Further discussion revealed that, while he hadn’t exactly been rude to her, he had been a bit abrupt, had not communicated well, and had failed to express his appreciation for the opportunity to interview. Basically, he spoke to her like he speaks to his friends, and that won’t cut it in an adult environment, especially when you’re asking someone to invest thousands of dollars in your education.
Like many parents, I took it for granted that my son, at eighteen, understood how to converse with an adult business contact over the phone. In hindsight I realize how silly that was.
I knew that he did care about the scholarship, and wanted to make a good impression, so I sat him down and explained why he’d made such a poor impression on the chairwoman, and how he could do better next time.
When the chairwoman called my son, he was standing in the midst of the after school throng with students talking loudly and racing by him to catch buses. The interview was going to be in another city, so he couldn’t give her a firm time without some thought and planning.
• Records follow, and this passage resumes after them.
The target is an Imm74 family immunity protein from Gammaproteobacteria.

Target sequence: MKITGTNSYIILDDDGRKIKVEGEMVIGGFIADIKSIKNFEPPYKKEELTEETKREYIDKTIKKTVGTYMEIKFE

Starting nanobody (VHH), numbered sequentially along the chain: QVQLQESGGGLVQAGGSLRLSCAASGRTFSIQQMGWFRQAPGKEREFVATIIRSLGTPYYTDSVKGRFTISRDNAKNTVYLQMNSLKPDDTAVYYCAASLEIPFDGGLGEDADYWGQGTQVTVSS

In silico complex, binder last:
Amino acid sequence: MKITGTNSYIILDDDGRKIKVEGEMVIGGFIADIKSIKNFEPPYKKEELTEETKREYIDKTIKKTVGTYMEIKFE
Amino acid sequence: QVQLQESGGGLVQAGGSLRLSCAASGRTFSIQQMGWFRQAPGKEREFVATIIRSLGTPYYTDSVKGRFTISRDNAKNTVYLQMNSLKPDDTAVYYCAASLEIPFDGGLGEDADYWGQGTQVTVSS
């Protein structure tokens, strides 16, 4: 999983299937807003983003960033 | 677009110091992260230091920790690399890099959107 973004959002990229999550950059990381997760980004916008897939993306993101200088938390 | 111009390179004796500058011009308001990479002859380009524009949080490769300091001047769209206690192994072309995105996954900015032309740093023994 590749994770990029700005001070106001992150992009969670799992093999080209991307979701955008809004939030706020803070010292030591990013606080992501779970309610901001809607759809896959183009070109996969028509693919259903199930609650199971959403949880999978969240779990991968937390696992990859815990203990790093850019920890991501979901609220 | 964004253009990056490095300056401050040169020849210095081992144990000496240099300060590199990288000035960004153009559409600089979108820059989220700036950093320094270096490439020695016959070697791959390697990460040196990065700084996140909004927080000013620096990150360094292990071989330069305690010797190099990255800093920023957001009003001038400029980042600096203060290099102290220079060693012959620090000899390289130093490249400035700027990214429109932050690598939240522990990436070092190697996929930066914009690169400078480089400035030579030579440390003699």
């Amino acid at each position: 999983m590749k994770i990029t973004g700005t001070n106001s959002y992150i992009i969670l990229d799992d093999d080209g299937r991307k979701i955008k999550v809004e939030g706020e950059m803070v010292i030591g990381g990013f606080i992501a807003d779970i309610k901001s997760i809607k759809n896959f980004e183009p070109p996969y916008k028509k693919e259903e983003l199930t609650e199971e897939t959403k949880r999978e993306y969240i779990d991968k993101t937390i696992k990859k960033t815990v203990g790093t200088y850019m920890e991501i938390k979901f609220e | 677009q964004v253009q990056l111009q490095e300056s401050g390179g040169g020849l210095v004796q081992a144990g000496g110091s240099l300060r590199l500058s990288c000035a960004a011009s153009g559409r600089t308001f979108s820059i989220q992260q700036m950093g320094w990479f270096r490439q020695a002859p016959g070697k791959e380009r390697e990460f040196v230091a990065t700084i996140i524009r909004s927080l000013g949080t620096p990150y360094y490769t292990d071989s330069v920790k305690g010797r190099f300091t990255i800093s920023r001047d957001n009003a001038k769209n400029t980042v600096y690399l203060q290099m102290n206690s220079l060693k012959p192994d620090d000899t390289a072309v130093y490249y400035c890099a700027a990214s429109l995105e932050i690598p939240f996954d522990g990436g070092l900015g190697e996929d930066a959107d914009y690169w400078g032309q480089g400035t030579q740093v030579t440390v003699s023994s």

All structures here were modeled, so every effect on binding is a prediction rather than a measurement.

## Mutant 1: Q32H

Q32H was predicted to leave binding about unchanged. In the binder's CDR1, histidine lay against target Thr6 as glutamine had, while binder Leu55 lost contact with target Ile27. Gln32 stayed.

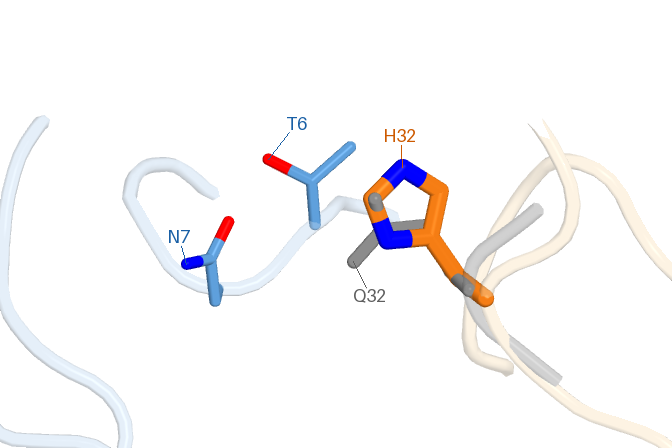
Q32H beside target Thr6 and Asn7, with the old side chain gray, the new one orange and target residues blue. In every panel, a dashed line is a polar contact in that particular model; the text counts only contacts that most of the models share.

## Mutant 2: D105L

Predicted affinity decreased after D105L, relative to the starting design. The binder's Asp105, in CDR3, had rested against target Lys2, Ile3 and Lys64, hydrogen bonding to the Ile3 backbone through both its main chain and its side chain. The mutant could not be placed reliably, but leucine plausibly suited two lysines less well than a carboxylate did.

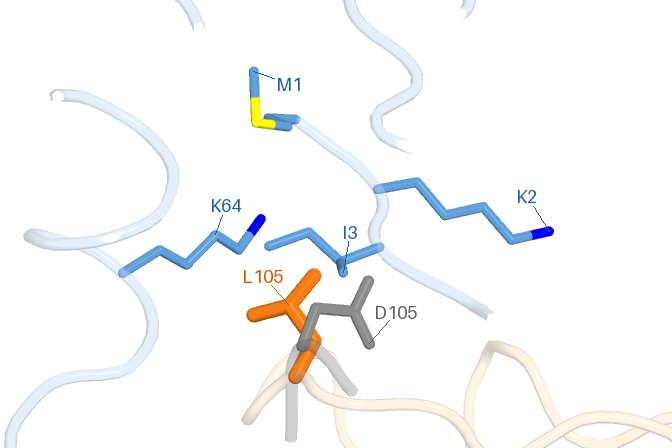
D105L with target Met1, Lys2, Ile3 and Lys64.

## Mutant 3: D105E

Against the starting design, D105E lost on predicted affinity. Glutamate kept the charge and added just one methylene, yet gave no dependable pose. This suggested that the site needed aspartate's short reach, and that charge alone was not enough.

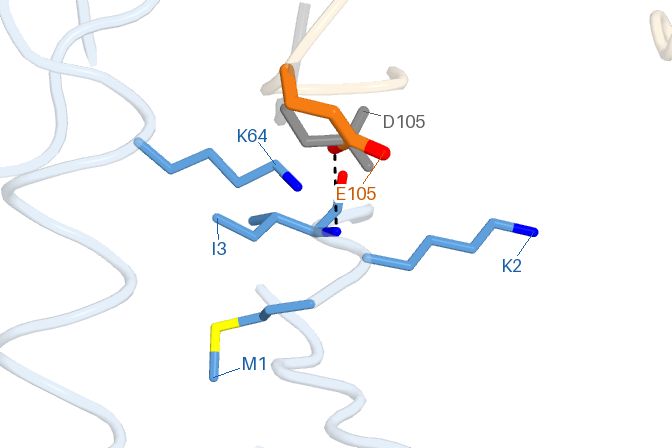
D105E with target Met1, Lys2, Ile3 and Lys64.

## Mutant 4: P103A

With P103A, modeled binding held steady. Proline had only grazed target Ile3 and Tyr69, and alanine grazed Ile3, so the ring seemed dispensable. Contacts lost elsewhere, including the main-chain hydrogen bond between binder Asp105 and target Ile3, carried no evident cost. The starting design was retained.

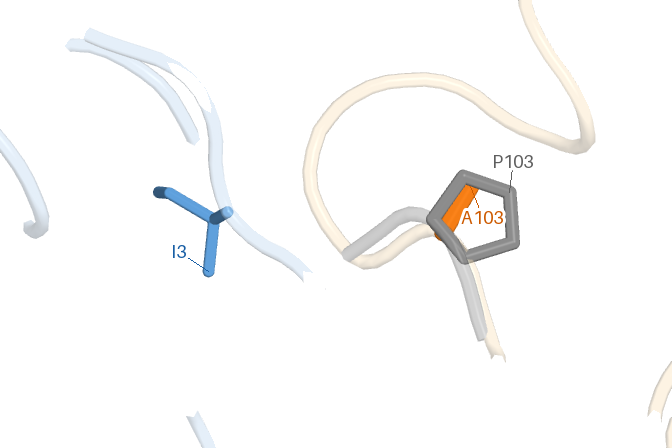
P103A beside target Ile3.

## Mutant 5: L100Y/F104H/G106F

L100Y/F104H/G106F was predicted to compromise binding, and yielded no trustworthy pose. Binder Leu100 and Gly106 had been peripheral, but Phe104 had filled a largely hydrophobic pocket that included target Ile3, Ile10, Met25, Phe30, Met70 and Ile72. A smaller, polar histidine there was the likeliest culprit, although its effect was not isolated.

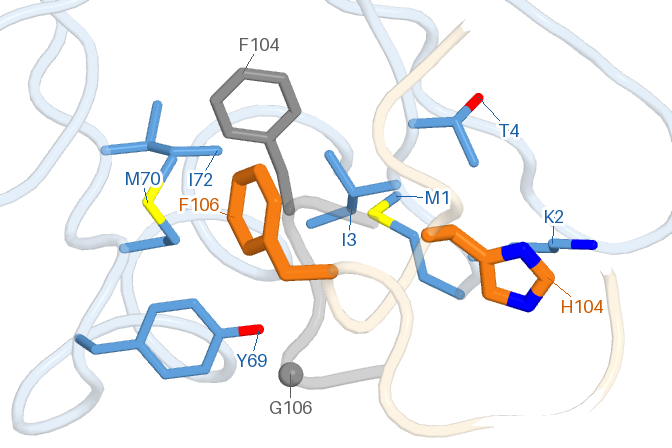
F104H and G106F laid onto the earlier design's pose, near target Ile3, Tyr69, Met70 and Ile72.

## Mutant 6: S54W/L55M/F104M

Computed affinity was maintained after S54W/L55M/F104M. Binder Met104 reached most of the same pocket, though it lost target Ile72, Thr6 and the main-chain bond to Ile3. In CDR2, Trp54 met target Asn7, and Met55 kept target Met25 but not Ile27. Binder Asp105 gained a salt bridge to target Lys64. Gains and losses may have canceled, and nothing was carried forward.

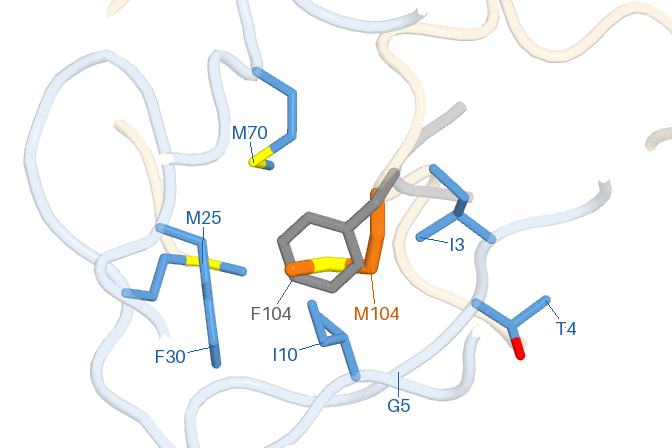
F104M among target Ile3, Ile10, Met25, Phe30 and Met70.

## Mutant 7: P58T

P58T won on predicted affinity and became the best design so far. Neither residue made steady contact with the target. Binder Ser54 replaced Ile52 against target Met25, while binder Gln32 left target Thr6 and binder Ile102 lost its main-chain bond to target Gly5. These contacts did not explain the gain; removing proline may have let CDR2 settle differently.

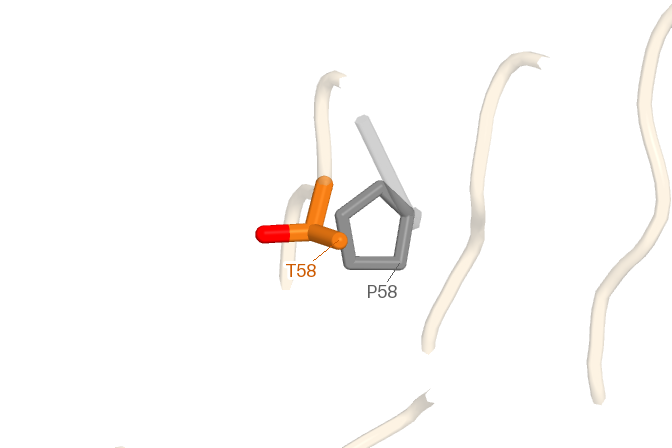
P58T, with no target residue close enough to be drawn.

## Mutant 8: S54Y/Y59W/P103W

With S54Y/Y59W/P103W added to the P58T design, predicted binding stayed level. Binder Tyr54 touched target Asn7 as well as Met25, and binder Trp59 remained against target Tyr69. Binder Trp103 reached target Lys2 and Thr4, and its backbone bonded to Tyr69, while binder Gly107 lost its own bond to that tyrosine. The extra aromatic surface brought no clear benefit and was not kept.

This was how he explained his vague response. But I pointed out to him that he didn’t need to leave her hanging.
Even in situations where you can’t answer a person’s question right away, you can still be informative. Let her know that you need to call her back, and why. Commit to a specific time frame for returning her call – for instance by 5 pm the next day. Confirm that you have correct contact information for her. All these things show her that you’re organized and interested.
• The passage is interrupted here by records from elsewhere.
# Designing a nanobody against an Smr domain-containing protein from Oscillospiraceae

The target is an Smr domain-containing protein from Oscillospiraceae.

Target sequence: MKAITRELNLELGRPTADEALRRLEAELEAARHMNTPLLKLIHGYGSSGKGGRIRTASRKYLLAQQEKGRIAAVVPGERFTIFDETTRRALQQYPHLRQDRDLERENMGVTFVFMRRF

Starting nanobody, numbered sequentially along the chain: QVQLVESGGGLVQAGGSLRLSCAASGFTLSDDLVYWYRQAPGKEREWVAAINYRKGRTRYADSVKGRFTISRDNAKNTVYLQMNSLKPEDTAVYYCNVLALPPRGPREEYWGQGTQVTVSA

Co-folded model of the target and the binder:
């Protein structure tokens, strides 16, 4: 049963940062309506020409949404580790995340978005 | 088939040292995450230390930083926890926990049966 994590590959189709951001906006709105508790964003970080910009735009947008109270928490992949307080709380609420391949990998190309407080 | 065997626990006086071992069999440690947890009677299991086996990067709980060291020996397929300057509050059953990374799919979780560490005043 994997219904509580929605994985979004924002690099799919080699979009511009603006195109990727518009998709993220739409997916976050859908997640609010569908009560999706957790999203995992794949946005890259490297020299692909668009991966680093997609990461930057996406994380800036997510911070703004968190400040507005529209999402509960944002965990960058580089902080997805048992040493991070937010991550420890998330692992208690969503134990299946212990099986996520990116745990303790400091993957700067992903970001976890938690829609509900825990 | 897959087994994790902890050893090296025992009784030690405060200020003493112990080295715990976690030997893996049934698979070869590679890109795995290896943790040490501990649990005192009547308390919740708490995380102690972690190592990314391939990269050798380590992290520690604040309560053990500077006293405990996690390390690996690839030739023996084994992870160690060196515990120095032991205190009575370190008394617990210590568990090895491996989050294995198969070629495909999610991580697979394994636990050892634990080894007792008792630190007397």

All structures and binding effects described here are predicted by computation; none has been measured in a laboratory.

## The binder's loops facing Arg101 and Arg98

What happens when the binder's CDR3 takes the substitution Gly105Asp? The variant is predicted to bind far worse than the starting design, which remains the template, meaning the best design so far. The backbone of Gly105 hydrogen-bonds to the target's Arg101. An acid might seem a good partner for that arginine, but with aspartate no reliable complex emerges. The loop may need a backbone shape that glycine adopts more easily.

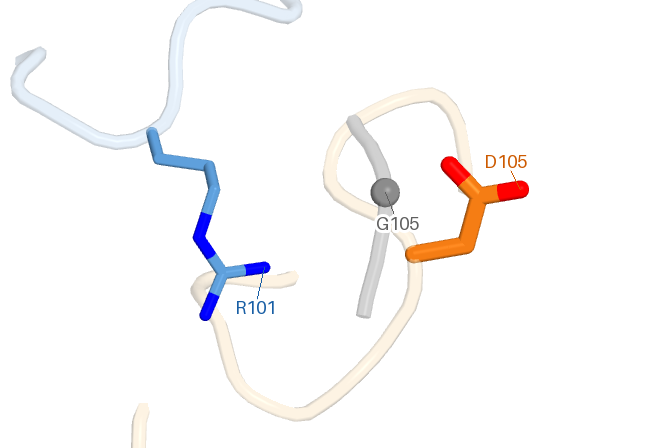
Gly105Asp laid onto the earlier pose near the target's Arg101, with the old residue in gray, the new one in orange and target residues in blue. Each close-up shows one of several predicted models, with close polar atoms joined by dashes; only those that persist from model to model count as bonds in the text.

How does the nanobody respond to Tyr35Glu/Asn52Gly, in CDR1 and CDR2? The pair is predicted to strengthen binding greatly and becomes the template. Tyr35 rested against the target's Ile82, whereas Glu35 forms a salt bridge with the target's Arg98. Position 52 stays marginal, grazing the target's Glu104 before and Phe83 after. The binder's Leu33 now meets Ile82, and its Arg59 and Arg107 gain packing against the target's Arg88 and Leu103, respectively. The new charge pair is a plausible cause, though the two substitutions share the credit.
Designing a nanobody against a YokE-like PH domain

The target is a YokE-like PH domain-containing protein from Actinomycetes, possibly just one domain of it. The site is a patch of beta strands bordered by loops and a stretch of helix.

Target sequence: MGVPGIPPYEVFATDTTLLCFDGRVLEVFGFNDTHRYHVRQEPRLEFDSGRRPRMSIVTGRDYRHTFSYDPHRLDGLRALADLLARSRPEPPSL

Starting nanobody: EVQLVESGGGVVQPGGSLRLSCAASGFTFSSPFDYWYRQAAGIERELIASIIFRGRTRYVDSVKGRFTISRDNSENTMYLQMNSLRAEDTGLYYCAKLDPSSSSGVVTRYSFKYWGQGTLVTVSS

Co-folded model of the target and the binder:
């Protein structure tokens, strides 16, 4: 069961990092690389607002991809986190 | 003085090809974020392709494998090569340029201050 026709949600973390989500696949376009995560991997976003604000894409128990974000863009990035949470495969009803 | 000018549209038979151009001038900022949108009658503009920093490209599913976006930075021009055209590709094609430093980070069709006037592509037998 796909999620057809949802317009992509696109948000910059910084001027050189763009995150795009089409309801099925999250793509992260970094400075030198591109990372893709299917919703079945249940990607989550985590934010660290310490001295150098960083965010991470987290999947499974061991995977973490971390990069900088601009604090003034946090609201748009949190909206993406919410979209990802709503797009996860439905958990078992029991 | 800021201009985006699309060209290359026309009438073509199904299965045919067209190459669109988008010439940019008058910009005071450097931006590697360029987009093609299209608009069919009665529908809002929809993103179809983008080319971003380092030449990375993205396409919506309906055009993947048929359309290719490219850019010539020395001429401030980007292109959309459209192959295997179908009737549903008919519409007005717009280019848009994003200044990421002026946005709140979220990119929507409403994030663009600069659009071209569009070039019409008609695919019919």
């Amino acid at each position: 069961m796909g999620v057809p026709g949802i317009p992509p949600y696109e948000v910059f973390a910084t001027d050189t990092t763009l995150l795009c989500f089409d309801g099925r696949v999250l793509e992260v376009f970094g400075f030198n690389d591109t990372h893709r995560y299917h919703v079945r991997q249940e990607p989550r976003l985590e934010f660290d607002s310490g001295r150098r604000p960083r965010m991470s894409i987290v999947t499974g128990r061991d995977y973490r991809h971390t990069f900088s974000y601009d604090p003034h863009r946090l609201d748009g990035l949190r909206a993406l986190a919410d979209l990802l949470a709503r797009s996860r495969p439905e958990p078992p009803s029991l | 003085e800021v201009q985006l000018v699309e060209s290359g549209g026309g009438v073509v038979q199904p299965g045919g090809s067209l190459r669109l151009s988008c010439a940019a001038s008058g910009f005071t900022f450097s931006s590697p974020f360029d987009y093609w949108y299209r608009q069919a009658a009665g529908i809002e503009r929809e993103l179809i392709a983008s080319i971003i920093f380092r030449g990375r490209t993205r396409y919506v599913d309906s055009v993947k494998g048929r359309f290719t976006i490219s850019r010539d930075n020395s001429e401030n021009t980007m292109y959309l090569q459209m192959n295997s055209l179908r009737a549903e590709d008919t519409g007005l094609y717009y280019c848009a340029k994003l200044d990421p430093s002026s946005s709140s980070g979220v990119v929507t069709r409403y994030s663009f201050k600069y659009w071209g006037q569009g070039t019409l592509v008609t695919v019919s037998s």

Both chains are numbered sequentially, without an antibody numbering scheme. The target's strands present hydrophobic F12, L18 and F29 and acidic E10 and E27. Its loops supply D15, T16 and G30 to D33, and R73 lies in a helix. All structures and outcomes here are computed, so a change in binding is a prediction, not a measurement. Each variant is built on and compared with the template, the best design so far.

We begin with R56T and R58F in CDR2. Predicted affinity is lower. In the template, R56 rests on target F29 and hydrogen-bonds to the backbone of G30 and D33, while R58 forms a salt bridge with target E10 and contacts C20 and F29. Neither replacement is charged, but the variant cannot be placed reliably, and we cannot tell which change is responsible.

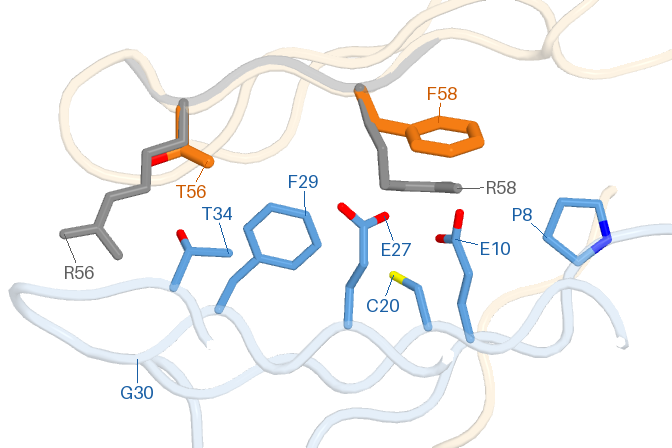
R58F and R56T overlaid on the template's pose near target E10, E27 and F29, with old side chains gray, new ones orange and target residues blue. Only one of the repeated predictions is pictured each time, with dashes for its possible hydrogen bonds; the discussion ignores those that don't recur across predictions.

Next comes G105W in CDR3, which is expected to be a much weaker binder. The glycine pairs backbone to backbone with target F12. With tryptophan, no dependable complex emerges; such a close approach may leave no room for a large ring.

Effective adult communication is not just about exchanging facts. It’s also about sharing your interest and intent with the other party. The words you choose and the tone of your voice both convey information.
My son and I talked about ways he could let the scholarship committee know that he appreciated the opportunity to interview and was excited to be considered. Obviously, he needed to thank them. Even in a brief phone call, you can say “Thank you for calling” or “I appreciate your time.” And it’s o.k. to let a little pride and enthusiasm show in your voice when you’re talking. Just remember to keep it natural.
Displaying Good Manners
Kids don’t have to be stiffly formal when speaking to adults, but they should display a rudimentary understanding of the social norms. This includes things like: answering the phone with a friendly tone and a conventional “Hello”; not interrupting when the other person is speaking; not answering other incoming calls; and giving the caller his full attention.
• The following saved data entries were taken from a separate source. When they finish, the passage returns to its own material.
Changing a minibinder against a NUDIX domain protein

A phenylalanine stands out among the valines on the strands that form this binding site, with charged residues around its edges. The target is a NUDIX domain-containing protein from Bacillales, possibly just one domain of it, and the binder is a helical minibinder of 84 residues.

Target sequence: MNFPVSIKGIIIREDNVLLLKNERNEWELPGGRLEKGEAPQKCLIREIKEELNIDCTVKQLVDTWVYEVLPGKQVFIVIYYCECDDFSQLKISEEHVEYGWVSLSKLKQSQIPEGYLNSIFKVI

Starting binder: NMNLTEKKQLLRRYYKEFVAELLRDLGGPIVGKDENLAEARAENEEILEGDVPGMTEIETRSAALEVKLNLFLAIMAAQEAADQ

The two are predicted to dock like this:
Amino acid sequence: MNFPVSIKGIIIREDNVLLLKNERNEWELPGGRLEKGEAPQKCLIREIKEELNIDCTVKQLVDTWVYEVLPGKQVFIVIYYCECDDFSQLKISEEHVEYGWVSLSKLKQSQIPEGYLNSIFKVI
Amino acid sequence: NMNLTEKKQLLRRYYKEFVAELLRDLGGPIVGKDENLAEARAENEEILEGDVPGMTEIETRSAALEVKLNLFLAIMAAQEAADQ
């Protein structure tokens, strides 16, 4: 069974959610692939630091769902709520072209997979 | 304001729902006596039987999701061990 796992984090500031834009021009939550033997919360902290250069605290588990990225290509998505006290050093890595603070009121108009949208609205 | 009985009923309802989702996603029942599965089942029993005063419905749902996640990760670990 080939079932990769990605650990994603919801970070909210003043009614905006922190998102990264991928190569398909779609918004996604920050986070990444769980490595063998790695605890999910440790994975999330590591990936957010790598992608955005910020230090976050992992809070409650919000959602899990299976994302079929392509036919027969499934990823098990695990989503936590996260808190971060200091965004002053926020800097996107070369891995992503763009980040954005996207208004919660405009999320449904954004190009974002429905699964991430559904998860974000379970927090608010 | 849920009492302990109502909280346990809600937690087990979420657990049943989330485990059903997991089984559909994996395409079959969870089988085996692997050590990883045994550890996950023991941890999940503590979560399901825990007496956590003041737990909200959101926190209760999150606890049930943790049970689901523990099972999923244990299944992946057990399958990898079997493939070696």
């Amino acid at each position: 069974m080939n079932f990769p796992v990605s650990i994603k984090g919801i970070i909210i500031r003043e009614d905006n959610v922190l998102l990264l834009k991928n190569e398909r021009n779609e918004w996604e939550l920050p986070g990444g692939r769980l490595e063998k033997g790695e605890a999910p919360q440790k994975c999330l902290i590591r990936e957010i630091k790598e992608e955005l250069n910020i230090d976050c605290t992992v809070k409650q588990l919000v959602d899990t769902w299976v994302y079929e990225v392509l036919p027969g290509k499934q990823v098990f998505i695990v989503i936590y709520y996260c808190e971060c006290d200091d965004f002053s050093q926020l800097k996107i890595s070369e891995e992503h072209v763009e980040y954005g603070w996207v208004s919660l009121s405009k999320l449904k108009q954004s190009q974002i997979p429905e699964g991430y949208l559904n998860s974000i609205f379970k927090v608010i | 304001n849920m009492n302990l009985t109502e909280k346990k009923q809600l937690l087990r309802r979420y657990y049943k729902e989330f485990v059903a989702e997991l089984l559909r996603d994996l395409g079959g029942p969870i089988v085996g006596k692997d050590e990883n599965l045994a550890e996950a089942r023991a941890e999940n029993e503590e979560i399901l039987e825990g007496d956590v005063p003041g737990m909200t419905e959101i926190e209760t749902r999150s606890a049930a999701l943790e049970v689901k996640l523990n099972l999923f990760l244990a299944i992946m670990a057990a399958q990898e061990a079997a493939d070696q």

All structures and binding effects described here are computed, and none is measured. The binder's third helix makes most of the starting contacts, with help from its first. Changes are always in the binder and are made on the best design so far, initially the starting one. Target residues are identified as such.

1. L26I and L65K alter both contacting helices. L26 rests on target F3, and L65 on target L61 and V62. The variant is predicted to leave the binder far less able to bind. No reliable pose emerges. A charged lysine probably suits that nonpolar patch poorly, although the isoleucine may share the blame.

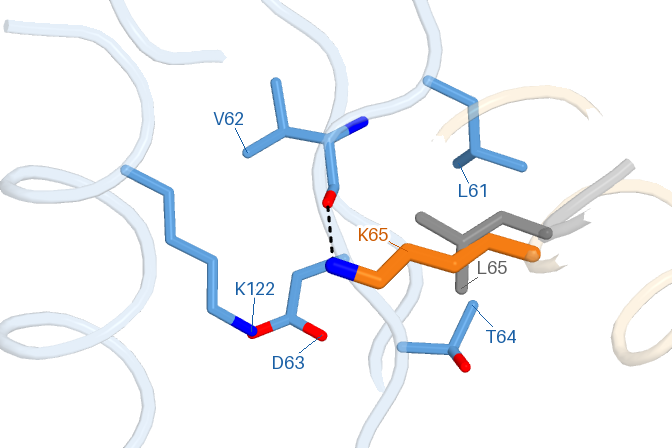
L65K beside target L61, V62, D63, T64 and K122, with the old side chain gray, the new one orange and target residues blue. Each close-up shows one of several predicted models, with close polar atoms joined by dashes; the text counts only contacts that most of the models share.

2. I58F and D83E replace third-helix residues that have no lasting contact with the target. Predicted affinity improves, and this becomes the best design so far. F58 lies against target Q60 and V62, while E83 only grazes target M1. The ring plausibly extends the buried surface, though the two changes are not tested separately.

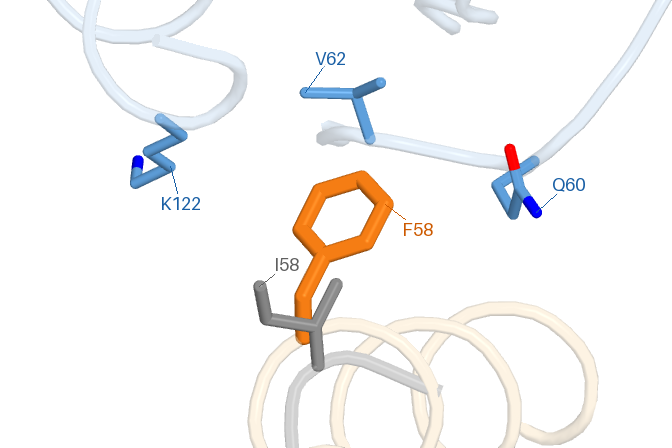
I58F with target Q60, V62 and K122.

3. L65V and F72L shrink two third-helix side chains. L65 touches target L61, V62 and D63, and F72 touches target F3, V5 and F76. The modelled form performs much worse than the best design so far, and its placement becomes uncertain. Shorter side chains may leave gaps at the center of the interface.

Also, it’s important that kids know how to wrap up a call properly before disconnecting. A brief summary of your next steps (i.e. “I’ll give you a call tomorrow”) and a simple “good bye” should do the trick. This is also a great time to thank the caller for her time and assistance.
Neutralizing Your Answering Machine Message
During my chat with the scholarship chair, she told me the story of a girl who lost her shot at the scholarship because she had such an offensive message on her answering machine. The message included a lot of profanity and insults to potential callers. Her friends may have thought it was hilarious, but the chair refused to leave a message.
Once a student starts sending out applications for college admissions and scholarships, he needs to make sure his answering machine message reflects the way he wants to be perceived by those groups when they come calling. A good rule of thumb is to keep it upbeat and inviting.